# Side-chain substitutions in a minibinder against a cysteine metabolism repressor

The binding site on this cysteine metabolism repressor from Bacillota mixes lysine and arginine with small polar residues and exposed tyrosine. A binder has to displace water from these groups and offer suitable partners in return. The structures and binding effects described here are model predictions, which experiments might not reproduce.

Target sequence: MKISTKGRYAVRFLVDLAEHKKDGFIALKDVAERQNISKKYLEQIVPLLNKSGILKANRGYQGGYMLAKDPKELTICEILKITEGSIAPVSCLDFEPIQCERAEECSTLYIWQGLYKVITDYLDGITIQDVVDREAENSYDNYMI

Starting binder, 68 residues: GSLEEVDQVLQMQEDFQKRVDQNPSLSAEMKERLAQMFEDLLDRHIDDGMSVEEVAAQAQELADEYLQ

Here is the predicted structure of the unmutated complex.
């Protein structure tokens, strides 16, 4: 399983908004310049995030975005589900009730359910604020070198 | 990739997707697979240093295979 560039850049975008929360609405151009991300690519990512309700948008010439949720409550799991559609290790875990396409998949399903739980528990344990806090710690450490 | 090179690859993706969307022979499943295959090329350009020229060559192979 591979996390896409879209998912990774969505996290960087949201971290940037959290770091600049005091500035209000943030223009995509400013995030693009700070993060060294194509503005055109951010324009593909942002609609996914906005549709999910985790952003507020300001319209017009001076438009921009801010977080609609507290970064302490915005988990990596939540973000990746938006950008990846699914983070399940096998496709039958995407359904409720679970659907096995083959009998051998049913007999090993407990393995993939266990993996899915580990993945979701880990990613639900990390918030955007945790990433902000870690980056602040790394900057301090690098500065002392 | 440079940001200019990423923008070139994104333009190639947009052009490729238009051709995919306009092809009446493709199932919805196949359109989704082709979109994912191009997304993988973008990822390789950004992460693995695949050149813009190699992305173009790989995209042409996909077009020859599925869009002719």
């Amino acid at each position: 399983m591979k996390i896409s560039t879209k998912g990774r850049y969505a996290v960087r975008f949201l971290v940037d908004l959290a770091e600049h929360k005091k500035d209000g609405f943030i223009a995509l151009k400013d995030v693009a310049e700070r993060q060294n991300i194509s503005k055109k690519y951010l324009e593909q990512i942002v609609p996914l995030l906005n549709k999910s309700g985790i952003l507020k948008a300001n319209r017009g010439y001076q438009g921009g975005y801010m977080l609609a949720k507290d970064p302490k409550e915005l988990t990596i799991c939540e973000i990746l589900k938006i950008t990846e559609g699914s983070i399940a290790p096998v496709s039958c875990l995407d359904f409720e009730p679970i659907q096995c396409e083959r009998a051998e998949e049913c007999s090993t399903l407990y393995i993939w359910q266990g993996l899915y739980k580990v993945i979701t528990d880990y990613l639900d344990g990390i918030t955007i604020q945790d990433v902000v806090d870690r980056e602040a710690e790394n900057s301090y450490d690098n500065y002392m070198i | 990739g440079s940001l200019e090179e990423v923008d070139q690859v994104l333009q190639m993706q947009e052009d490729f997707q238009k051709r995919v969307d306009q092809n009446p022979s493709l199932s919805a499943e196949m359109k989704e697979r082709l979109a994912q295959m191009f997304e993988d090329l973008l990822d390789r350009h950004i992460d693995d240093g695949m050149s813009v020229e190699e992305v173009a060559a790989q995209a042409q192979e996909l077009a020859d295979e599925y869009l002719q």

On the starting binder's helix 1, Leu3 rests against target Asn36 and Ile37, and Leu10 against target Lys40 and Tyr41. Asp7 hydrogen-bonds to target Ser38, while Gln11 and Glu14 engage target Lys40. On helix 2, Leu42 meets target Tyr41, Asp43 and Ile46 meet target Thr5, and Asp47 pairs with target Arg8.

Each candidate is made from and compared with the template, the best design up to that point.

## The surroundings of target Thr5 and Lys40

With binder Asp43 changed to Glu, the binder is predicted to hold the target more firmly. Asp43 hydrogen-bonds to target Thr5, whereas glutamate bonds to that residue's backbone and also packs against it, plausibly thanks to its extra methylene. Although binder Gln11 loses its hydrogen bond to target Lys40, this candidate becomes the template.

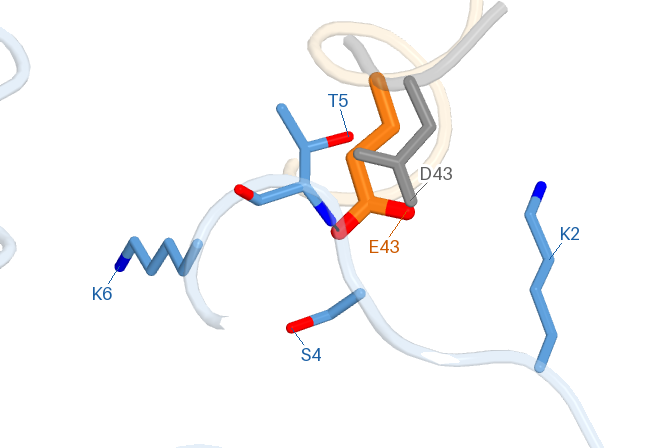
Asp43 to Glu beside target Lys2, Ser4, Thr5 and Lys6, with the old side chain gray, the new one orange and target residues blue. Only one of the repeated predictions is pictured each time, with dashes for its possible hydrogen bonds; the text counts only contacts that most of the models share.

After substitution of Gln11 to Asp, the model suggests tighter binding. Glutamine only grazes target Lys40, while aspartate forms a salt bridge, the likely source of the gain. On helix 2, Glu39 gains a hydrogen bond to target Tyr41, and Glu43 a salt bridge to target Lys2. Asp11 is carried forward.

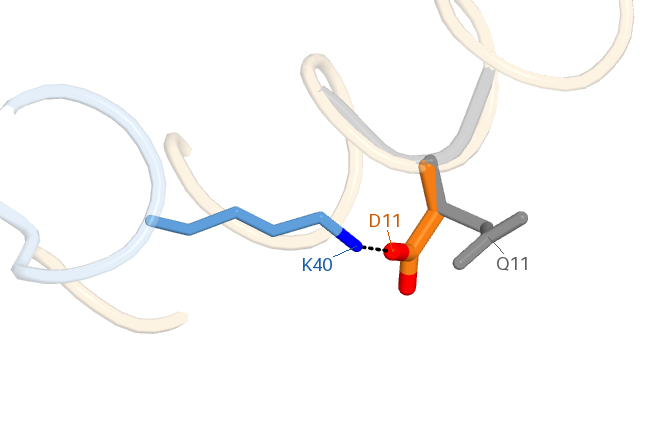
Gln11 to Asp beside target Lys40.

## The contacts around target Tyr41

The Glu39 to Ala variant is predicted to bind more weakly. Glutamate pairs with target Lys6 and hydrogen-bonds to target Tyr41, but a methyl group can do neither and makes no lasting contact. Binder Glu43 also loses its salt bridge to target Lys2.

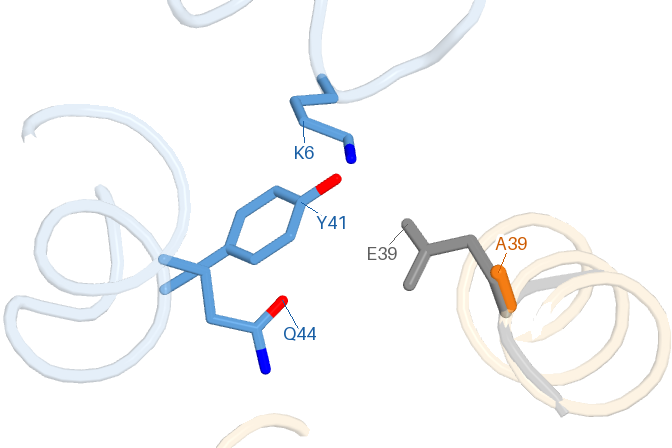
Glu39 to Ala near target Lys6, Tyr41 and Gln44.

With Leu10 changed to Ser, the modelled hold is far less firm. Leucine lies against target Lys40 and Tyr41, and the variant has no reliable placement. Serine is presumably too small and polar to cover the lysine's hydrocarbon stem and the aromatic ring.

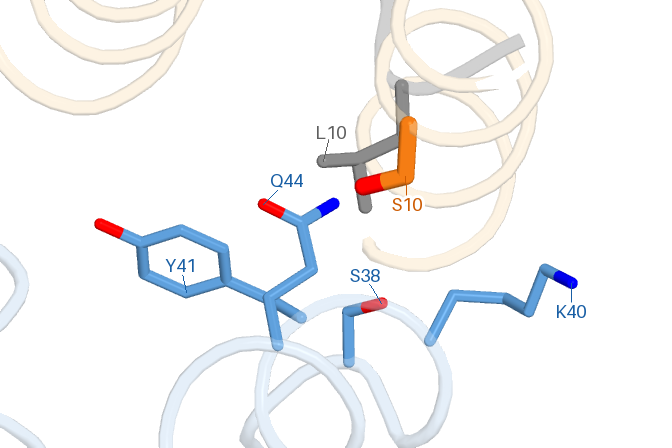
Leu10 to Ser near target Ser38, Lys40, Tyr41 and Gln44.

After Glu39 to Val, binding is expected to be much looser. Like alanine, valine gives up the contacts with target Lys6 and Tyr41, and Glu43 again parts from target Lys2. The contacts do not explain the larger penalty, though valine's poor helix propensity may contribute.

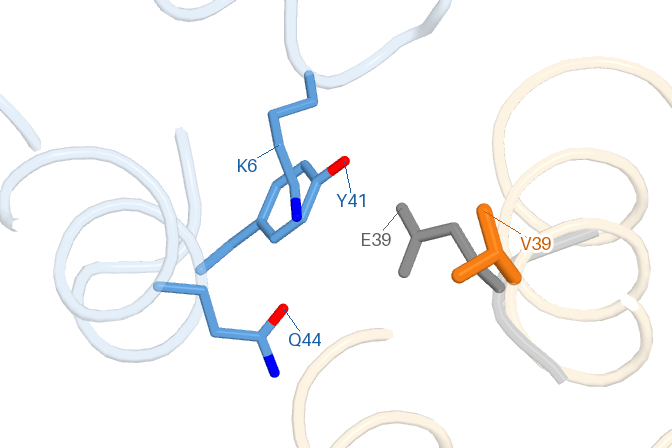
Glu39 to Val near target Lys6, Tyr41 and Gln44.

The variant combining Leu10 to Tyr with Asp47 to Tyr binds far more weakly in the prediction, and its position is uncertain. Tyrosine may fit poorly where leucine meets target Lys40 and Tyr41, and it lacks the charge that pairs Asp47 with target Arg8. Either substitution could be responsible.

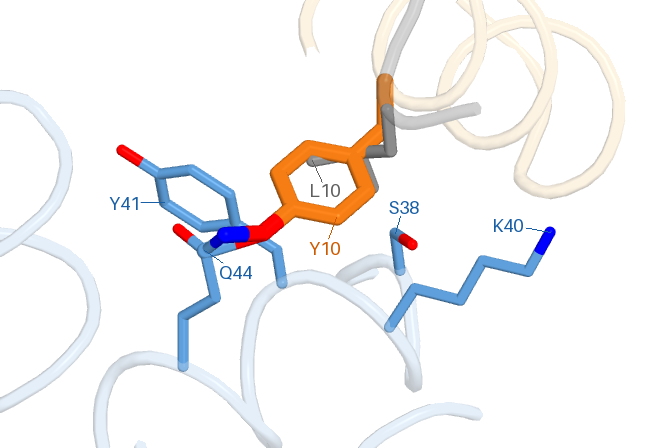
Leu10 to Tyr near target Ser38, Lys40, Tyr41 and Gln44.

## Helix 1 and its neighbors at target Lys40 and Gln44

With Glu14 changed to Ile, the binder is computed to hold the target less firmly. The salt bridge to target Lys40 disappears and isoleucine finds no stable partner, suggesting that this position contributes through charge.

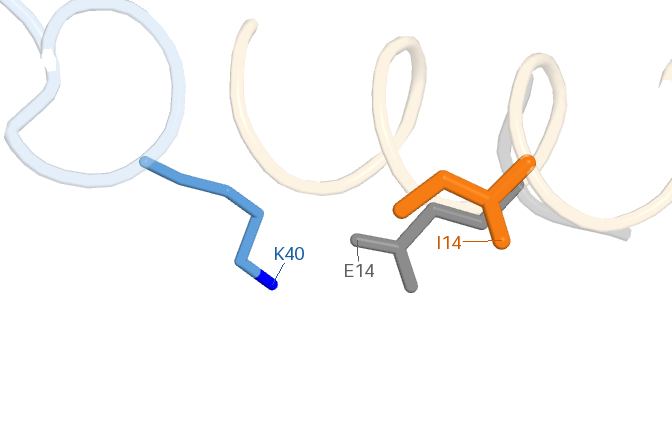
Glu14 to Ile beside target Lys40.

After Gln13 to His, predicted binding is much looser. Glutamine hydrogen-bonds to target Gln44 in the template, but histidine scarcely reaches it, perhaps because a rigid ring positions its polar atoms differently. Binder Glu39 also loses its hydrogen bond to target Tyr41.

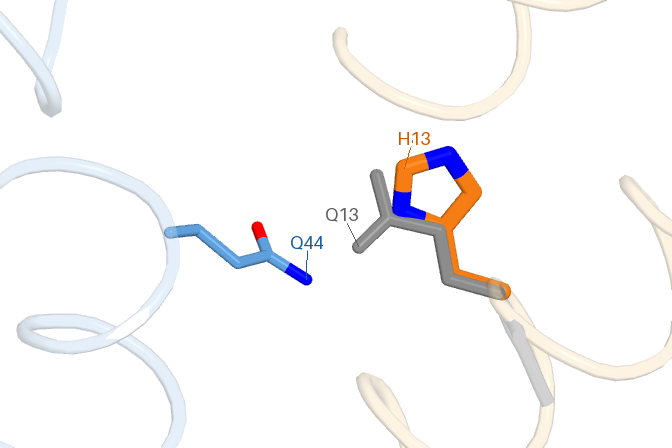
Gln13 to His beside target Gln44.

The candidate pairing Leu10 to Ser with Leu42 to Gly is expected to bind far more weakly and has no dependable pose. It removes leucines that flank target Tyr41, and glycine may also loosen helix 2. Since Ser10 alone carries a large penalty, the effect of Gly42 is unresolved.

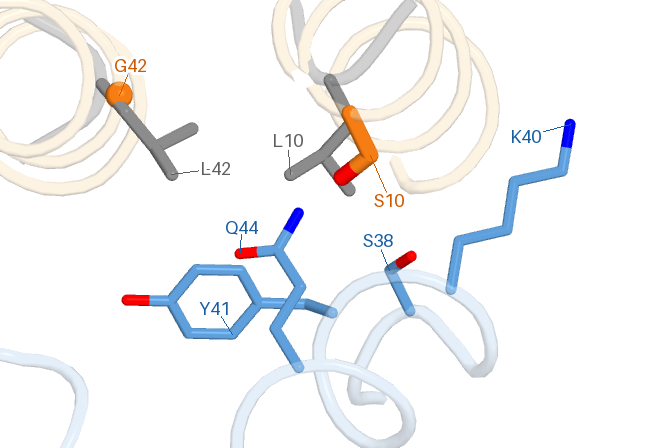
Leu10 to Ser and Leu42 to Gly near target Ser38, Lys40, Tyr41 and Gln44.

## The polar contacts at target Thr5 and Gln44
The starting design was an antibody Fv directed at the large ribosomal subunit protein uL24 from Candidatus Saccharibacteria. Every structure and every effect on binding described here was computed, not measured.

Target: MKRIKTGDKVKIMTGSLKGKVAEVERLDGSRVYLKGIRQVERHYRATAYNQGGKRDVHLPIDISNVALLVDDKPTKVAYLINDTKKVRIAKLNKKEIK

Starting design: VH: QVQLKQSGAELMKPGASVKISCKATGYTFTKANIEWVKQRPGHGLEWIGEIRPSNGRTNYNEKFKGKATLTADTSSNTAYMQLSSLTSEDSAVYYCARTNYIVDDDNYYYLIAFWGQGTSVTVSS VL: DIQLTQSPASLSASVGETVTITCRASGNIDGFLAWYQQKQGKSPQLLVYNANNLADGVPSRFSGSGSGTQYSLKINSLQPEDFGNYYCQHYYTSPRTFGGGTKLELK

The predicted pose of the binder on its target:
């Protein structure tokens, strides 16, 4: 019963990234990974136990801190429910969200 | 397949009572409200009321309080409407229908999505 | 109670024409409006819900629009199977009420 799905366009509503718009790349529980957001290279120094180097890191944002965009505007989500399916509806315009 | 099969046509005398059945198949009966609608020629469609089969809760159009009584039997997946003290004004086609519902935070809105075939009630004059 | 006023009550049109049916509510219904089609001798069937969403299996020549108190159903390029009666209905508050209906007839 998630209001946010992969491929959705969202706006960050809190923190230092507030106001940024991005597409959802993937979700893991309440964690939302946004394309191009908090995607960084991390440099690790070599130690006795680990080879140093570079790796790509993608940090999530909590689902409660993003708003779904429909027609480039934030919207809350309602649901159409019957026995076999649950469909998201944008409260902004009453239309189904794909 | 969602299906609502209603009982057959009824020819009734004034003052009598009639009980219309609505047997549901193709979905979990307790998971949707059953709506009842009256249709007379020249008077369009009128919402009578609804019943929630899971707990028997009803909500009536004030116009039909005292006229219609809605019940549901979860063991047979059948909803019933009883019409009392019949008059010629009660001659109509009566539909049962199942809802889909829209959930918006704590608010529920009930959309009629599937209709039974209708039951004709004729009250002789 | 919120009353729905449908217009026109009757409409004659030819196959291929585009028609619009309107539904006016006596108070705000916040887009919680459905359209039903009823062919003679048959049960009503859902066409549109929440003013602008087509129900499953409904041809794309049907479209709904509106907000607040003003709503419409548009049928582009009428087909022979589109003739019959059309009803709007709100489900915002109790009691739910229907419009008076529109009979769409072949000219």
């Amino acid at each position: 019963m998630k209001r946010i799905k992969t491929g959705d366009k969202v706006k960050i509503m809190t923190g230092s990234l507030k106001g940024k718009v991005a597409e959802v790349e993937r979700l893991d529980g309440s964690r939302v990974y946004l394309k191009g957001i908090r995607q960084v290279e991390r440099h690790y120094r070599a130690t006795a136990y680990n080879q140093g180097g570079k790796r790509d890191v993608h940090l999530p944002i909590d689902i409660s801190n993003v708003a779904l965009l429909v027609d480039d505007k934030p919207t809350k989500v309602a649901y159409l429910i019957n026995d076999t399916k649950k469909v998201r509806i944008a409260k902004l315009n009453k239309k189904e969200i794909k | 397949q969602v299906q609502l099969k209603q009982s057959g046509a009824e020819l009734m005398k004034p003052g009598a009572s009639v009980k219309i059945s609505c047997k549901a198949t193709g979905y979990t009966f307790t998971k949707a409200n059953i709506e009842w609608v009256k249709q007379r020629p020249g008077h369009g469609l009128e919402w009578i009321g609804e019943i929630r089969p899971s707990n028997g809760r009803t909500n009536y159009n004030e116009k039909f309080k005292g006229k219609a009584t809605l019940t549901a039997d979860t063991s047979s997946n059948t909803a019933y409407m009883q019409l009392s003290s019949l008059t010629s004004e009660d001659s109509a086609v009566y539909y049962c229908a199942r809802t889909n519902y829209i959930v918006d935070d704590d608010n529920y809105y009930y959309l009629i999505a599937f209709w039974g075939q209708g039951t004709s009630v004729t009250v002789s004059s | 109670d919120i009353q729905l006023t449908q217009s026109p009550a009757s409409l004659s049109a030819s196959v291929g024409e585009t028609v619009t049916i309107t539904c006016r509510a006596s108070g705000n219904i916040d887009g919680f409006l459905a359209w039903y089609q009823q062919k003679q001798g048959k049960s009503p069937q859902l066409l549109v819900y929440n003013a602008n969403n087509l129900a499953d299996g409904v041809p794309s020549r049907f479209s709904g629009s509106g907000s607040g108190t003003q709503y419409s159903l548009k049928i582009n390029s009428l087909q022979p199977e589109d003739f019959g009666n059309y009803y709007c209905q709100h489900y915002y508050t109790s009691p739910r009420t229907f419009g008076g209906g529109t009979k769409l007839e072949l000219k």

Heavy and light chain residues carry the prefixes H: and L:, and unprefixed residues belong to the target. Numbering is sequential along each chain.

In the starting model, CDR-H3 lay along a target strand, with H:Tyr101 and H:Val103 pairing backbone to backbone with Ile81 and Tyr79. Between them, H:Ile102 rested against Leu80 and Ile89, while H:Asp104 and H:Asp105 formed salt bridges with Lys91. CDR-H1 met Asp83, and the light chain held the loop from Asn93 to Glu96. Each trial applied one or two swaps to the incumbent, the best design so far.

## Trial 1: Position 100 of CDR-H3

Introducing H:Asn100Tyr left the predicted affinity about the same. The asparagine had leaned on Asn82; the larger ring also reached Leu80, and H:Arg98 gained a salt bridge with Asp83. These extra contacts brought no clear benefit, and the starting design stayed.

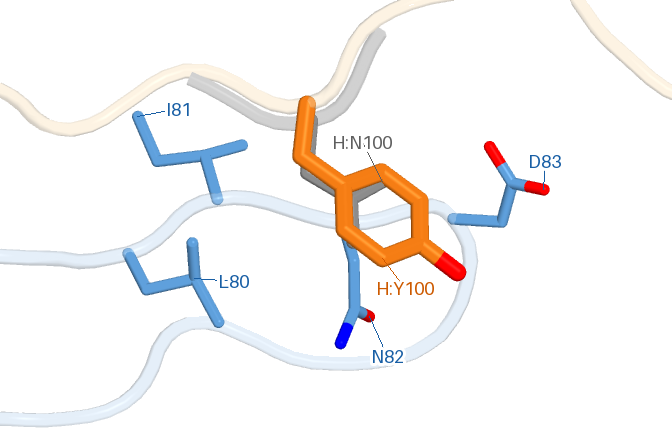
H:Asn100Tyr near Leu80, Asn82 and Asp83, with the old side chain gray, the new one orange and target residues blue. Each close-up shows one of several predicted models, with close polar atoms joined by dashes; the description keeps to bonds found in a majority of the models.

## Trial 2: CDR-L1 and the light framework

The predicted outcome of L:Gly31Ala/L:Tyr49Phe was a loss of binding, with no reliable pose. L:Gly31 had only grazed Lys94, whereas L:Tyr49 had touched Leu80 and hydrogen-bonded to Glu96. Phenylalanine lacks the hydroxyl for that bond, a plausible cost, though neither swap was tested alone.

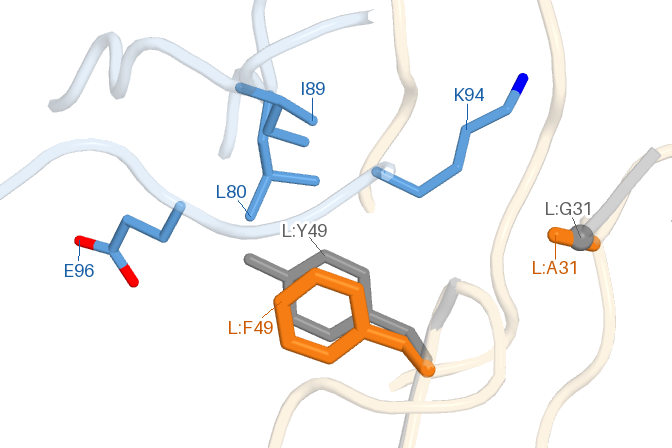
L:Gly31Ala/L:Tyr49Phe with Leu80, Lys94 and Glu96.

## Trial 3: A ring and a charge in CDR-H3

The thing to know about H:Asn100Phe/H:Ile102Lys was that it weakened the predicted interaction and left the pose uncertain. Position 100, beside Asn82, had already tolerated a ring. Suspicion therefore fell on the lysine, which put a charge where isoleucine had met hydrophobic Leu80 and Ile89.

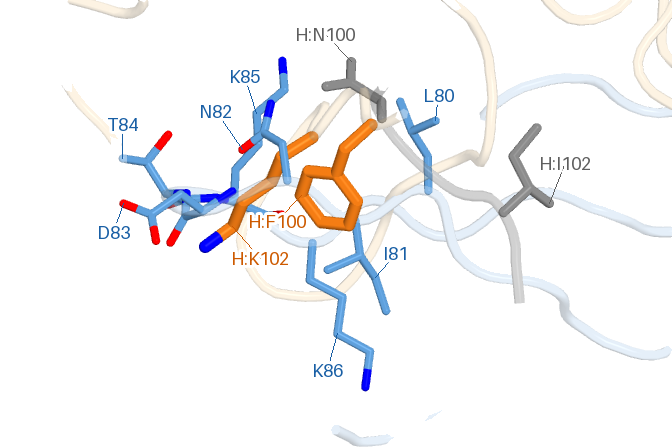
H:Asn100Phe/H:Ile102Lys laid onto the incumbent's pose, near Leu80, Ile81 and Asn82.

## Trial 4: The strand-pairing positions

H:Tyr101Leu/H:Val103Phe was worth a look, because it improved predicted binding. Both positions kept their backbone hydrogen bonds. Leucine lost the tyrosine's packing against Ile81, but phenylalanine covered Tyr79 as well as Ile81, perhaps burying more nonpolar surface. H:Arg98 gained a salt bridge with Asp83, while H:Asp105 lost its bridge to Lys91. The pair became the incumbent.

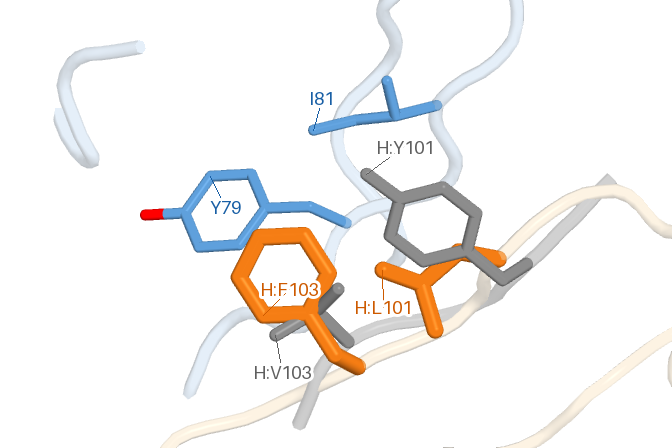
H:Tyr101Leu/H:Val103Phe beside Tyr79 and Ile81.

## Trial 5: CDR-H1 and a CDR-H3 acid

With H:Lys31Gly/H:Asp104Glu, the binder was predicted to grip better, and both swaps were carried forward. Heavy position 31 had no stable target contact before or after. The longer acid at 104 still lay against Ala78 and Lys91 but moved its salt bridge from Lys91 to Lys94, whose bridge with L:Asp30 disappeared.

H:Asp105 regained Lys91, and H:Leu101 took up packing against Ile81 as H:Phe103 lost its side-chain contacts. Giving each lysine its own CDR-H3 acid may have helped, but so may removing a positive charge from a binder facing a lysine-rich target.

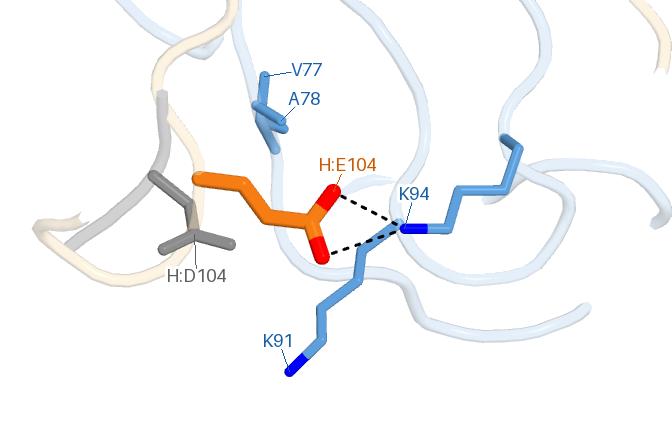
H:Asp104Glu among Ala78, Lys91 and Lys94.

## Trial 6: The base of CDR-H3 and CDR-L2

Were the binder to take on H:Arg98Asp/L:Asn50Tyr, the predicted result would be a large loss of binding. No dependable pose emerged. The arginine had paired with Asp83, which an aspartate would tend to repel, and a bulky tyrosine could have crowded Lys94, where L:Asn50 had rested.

- **Aim of the task**
Look above for the line containing "Glu14 to Ile beside target Lys40.", then copy exactly from it through the line containing "Gln13 to His beside target Gln44.", keeping both and leaving out pictures. Add nothing else.

- **Solution to this task**
Glu14 to Ile beside target Lys40.

After Gln13 to His, predicted binding is much looser. Glutamine hydrogen-bonds to target Gln44 in the template, but histidine scarcely reaches it, perhaps because a rigid ring positions its polar atoms differently. Binder Glu39 also loses its hydrogen bond to target Tyr41.

Gln13 to His beside target Gln44.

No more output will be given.